Five minutes later, she was stretching out on her yoga mat in the empty gym hall. Ten minutes after that, she was beating the crap out of a punching bag. In her mind, it had the dragon’s smug face and blue-glass eyes. Bam. Bam. He was a threat to her family, and she had to take him down. Bam. Bam. Wiping the satisfaction off that face was just a bonus. She spun around and kicked the bag hard. It swung back—then just froze midair.
“You are a violent woman, Sera.”
She stepped sideways to get a look at the man behind the bag. Not that there was any point. She knew who she’d find there.
Cutler stood beside the suspended punching bag, his arms crossed against his chest. His golden hair was stylishly disheveled, his turquoise eyes twinkling with mischief. He wasn’t even looking at the punching bag, as though holding it in place with his mind were no more taxing than breathing. It probably wasn’t. Cutler was a first tier mage, and his specialty was telekinesis. He could make forks and spoons waltz together across the dining hall’s table—by the dozens—and still hold a normal conversation. He was not lacking in the magic department, something he relished in demonstrating at every available opportunity.
“I was training, Cutler.”
“You’re always training. Don’t you ever do anything else?”
“You have your magic to protect you. My life depends on staying in shape.”
“Killing monsters when you don’t have any magic is crazy. You know that, right?”
Great, the crazy telekinetic—the guy who started levitating everything in sight whenever he got bored—was calling her crazy.

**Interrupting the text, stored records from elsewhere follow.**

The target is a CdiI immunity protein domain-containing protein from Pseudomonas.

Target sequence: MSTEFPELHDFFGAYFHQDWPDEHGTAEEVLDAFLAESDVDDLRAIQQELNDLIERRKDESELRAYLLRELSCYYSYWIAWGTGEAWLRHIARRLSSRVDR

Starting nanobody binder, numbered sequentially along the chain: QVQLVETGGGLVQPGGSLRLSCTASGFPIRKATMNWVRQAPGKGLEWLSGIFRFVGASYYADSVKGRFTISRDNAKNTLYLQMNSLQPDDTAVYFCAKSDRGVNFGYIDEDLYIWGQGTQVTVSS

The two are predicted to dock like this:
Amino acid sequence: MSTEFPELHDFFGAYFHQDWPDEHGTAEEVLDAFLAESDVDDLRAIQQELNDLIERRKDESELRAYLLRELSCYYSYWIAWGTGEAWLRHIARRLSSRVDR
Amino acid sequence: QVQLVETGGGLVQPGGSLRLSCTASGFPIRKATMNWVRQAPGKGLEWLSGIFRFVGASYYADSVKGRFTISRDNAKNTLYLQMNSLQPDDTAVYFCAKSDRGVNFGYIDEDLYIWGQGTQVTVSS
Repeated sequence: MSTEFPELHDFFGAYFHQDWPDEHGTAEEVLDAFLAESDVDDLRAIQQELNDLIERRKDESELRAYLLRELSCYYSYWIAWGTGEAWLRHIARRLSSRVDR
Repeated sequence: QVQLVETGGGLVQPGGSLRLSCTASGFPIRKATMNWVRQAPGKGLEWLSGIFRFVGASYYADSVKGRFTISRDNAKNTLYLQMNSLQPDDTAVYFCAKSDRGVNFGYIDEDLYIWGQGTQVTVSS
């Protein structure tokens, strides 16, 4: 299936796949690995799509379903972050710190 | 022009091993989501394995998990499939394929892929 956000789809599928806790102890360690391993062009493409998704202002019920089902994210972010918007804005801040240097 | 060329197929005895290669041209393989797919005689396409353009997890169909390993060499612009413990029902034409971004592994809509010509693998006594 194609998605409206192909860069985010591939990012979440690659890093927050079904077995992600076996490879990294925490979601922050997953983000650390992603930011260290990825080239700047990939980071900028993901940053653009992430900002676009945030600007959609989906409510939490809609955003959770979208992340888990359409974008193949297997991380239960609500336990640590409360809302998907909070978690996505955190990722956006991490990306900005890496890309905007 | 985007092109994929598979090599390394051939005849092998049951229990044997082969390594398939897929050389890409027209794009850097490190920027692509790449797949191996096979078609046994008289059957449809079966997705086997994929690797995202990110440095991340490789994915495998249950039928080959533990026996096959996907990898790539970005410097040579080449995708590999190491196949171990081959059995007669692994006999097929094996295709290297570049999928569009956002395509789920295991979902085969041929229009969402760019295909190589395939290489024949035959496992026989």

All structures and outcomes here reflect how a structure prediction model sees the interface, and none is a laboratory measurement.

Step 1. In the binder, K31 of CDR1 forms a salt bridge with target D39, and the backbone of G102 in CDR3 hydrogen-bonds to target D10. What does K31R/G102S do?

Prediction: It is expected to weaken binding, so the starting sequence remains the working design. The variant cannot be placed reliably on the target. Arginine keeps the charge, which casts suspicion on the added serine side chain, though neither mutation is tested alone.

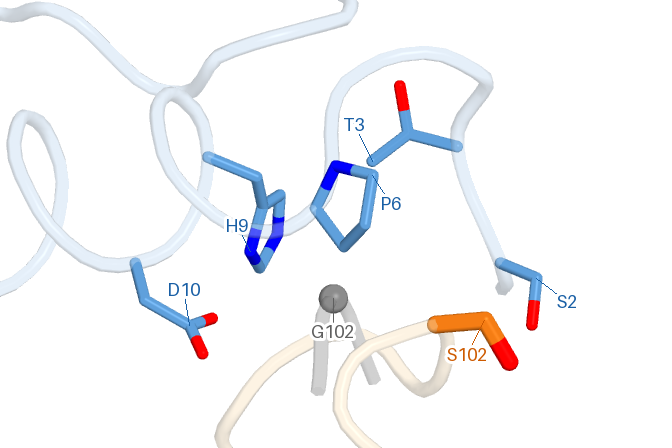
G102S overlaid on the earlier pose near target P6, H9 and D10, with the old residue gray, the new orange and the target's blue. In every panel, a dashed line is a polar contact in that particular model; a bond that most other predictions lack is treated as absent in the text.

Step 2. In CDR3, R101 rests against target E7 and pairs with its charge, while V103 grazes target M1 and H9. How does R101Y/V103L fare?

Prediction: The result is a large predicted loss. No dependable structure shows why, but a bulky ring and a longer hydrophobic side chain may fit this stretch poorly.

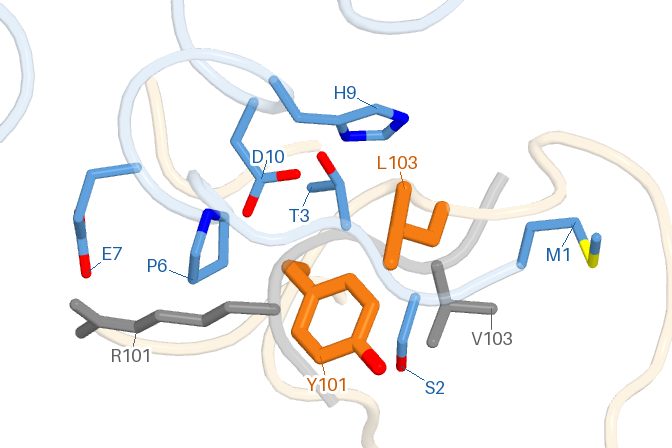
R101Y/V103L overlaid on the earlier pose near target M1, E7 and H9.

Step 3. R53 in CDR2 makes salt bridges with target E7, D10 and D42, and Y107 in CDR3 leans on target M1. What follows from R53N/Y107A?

“Thanks for the assessment,” she said.
“I like crazy.” He stepped forward. “Crazy is fun. Crazy is exciting.”
Sera had the sinking suspicion that he was hitting on her. That was disturbing.
“Why are you here, Cutler?”
He stopped, confusion washing his mischievous grin away. “What?”
“It’s Saturday. It’s not even ten in the morning. And you’re here. At work. Why?”
“I came to see you.” The grin returned with a vengeance. “There’s a party tonight at Liquid. I want you to come with me.”
Liquid was the club where the spoiled sons and daughters of San Francisco’s elite magic dynasties hung out. It was stuffed full of people just like Cutler. Sera would be about as welcome there as a vampire was at a fairy slumber party.
“Liquid is not really my scene,” she said.
“Don’t be a tease.” As he started walking toward her again, jump ropes, barbells, and weights rose into the air behind him.
“I don’t tease. I tell it how it is. And Liquid would spit me out into the street if I ever presumed to enter.”
“Not if you’re with me.”
He gave her a long, assessing look. She was wearing a cranberry-red sport tank and black capris. Her clothes were skin-tight, something he hadn’t failed to notice. A flirtatious grin twitched across his lips.
“You have an amazing body, Sera.”
“It’s the constant training you were complaining so much about.” It had shaped her body into a lean and muscular killing machine.
“Then I take it back.” He stroked his hand down her ponytail. “Training is good. In fact, we should train together. Vigorously.”
He said ‘train’, but he meant…
“Just imagine the possibilities. With my magic and your body, our passion could ignite volcanos.”
Um. Yeah, just um. There were no words—at least none that she could think of. Did those ridiculous lines actually work on other women? Did they lose their minds and throw themselves at him?
“What do you say, Sera?”
That you’re really super creepy.
“Care to live a little?”
Sera was thinking up a cordial way to tell him to hit the road, when Naomi stepped into the gym and saved the day.